Beginning with the line that contains "(1) VH Ser32Phe", extract each line through the end of the listing below, with no additions or omissions.

= Supplied data =
------------------------------------

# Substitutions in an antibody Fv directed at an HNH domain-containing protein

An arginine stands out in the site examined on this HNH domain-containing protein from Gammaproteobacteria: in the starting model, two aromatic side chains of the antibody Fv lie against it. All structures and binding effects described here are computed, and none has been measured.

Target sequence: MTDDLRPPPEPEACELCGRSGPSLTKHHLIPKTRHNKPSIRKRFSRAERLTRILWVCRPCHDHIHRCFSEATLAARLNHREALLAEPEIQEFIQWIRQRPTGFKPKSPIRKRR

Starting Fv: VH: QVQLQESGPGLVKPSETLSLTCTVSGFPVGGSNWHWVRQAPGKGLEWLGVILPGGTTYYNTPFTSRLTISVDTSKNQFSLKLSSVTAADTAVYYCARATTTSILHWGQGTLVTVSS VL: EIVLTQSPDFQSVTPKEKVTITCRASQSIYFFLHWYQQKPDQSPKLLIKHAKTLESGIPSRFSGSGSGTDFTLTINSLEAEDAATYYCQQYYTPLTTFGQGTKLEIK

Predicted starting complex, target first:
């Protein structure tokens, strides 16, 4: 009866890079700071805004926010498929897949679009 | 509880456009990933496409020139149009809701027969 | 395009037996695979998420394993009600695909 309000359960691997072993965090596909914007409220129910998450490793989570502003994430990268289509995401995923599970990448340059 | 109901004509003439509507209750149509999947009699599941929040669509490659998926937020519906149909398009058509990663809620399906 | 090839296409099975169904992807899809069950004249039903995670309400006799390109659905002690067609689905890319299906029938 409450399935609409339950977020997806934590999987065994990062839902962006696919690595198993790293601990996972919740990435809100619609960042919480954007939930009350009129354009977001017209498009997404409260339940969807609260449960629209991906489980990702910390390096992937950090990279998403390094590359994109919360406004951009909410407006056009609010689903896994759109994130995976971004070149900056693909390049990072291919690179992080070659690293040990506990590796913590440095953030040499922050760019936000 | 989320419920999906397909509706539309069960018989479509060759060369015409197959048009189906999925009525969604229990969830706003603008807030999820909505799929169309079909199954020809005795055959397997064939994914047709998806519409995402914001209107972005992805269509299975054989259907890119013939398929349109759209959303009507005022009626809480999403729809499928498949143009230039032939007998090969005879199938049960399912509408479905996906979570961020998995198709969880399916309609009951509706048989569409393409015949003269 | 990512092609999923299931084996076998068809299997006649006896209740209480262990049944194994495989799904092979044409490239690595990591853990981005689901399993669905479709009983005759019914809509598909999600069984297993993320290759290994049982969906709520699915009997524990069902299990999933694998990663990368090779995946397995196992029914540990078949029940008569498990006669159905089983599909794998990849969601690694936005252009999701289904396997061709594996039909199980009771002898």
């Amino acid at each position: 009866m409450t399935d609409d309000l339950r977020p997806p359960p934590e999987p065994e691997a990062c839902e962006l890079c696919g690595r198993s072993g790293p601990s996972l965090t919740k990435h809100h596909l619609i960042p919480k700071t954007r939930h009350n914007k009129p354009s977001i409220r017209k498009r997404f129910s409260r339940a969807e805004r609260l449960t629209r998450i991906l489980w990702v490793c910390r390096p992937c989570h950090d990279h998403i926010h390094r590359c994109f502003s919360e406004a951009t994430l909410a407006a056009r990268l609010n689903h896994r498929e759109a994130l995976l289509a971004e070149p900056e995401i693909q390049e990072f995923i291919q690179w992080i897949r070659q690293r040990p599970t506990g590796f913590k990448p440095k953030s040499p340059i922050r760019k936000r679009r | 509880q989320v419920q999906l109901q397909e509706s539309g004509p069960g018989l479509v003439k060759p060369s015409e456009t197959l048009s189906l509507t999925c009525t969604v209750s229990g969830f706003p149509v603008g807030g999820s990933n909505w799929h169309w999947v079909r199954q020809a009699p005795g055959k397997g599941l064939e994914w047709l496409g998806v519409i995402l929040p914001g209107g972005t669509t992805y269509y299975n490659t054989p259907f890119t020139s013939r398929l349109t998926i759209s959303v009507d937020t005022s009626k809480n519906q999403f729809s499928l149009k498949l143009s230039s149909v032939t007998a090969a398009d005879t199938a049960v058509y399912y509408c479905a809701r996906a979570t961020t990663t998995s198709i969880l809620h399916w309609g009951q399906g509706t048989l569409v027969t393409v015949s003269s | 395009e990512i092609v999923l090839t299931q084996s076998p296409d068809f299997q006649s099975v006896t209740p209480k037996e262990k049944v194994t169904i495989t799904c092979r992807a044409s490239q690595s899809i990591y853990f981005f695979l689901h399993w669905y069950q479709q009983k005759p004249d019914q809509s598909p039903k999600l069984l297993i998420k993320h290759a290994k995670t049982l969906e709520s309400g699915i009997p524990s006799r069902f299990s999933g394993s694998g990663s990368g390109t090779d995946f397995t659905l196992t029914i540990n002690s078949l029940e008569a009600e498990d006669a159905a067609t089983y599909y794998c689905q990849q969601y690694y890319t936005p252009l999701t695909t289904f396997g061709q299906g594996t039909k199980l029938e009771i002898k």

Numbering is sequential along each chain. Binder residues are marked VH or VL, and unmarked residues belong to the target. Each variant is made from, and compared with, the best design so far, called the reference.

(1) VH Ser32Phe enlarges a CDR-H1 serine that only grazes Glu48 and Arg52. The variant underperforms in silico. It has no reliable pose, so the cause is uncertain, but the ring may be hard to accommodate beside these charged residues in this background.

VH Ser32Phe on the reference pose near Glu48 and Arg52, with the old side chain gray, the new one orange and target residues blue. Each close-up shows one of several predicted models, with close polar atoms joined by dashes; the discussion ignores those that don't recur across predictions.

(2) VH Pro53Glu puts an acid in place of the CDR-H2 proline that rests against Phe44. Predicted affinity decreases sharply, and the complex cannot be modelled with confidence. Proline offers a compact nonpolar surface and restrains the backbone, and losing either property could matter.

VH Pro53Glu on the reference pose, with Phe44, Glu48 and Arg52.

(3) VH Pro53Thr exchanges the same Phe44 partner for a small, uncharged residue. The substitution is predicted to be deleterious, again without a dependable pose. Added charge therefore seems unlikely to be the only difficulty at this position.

------------------------------------

= Exercise response =
(1) VH Ser32Phe enlarges a CDR-H1 serine that only grazes Glu48 and Arg52. The variant underperforms in silico. It has no reliable pose, so the cause is uncertain, but the ring may be hard to accommodate beside these charged residues in this background.

VH Ser32Phe on the reference pose near Glu48 and Arg52, with the old side chain gray, the new one orange and target residues blue. Each close-up shows one of several predicted models, with close polar atoms joined by dashes; the discussion ignores those that don't recur across predictions.

(2) VH Pro53Glu puts an acid in place of the CDR-H2 proline that rests against Phe44. Predicted affinity decreases sharply, and the complex cannot be modelled with confidence. Proline offers a compact nonpolar surface and restrains the backbone, and losing either property could matter.

VH Pro53Glu on the reference pose, with Phe44, Glu48 and Arg52.

(3) VH Pro53Thr exchanges the same Phe44 partner for a small, uncharged residue. The substitution is predicted to be deleterious, again without a dependable pose. Added charge therefore seems unlikely to be the only difficulty at this position.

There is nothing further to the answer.